AnneLovesGilbert · 02/09/2020 10:21

BIL is a flying monkey. Block him too.

This is a precious time for you and DH and your baby (not sure if you have older DC too) and you do not need this shit hanging over you. People who can’t respect that need to fuck off.

Block all the arseholes. Don’t engage. Pretend they don’t exist and concentrate on your baby.

billy1966 · 02/09/2020 10:25

Why would you want such a foul individual near your family?
Flowers

pointythings · 02/09/2020 10:31

I think you should take the lead from your DH and just go full no contact. His family sound toxic and awful.

jessstan2 · 02/09/2020 10:36

My goodness, your mother in law should know better than to call you that. She is being horrible and spiteful. Families have rows but they usually blow over, using that language to you needs a big grovel. How old is she for goodness sake?

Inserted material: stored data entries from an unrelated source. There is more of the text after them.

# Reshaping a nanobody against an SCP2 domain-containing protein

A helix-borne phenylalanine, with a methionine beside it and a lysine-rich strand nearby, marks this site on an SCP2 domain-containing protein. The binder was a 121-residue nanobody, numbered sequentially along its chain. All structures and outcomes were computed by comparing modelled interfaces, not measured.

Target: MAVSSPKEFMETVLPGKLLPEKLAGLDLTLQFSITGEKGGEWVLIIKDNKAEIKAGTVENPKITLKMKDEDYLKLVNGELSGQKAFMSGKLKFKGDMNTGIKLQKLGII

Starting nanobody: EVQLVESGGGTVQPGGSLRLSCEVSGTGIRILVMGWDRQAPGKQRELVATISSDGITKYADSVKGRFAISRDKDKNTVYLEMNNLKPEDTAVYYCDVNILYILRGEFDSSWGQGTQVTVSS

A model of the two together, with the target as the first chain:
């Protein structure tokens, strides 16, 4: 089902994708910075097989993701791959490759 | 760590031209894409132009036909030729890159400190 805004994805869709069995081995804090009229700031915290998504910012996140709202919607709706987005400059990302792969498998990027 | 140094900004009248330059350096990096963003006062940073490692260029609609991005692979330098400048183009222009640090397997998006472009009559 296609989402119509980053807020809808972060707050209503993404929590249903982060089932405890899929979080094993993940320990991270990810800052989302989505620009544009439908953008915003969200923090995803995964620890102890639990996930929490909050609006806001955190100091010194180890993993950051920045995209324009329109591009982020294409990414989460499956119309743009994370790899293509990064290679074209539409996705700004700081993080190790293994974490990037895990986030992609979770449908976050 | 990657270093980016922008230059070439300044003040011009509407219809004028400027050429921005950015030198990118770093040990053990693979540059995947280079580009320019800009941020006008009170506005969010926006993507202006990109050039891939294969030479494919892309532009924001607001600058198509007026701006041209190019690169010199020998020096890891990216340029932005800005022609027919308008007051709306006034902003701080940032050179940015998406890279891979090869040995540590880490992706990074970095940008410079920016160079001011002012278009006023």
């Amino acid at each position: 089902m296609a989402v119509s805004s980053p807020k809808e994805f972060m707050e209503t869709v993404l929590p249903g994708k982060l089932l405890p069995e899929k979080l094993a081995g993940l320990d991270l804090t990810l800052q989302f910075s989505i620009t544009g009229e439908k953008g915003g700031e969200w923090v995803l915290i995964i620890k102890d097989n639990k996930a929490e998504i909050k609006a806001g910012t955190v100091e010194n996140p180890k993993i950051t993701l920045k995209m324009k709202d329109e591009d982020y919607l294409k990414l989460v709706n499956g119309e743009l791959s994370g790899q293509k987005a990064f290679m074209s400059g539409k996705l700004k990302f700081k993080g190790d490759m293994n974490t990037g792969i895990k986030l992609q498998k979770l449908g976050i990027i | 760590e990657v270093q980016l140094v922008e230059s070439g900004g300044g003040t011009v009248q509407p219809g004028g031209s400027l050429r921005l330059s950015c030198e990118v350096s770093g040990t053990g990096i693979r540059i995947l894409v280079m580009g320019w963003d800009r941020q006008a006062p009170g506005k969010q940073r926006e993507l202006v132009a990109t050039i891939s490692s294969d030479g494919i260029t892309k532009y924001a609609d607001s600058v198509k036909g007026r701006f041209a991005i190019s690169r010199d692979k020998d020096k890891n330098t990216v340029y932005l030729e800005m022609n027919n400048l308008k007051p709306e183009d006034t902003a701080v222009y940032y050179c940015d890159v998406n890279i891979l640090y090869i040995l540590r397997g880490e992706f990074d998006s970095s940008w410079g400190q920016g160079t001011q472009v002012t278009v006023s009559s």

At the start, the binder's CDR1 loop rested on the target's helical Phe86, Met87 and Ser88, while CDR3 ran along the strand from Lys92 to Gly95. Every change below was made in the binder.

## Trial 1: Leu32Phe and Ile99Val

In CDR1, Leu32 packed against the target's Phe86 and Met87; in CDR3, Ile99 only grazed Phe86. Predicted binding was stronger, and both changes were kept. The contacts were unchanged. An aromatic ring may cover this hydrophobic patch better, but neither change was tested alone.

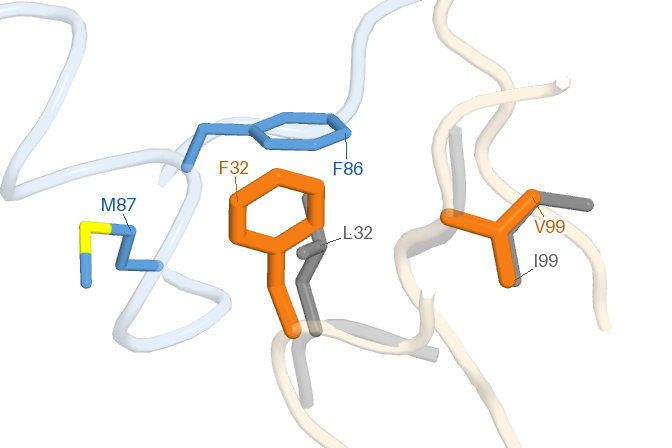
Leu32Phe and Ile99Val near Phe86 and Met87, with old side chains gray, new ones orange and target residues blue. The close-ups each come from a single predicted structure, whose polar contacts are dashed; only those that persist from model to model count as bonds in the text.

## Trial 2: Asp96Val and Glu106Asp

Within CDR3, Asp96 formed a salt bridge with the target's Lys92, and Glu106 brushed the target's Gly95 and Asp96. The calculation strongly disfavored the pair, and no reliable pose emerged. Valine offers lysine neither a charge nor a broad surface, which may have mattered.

Nomorepies · 02/09/2020 10:36

This reply has been withdrawn

This has been withdrawn by MNHQ on the poster's request.

Watermama · 02/09/2020 10:36

YANBU anyone who text and treated me that way would never set foot in my home again and would have very limited interactions with my children.

My family have a bit of a similar attitude, that woman should be peacekeepers and interfere to get their partners to make up/accept/do something that the wider family seems necessary for keeping the peace.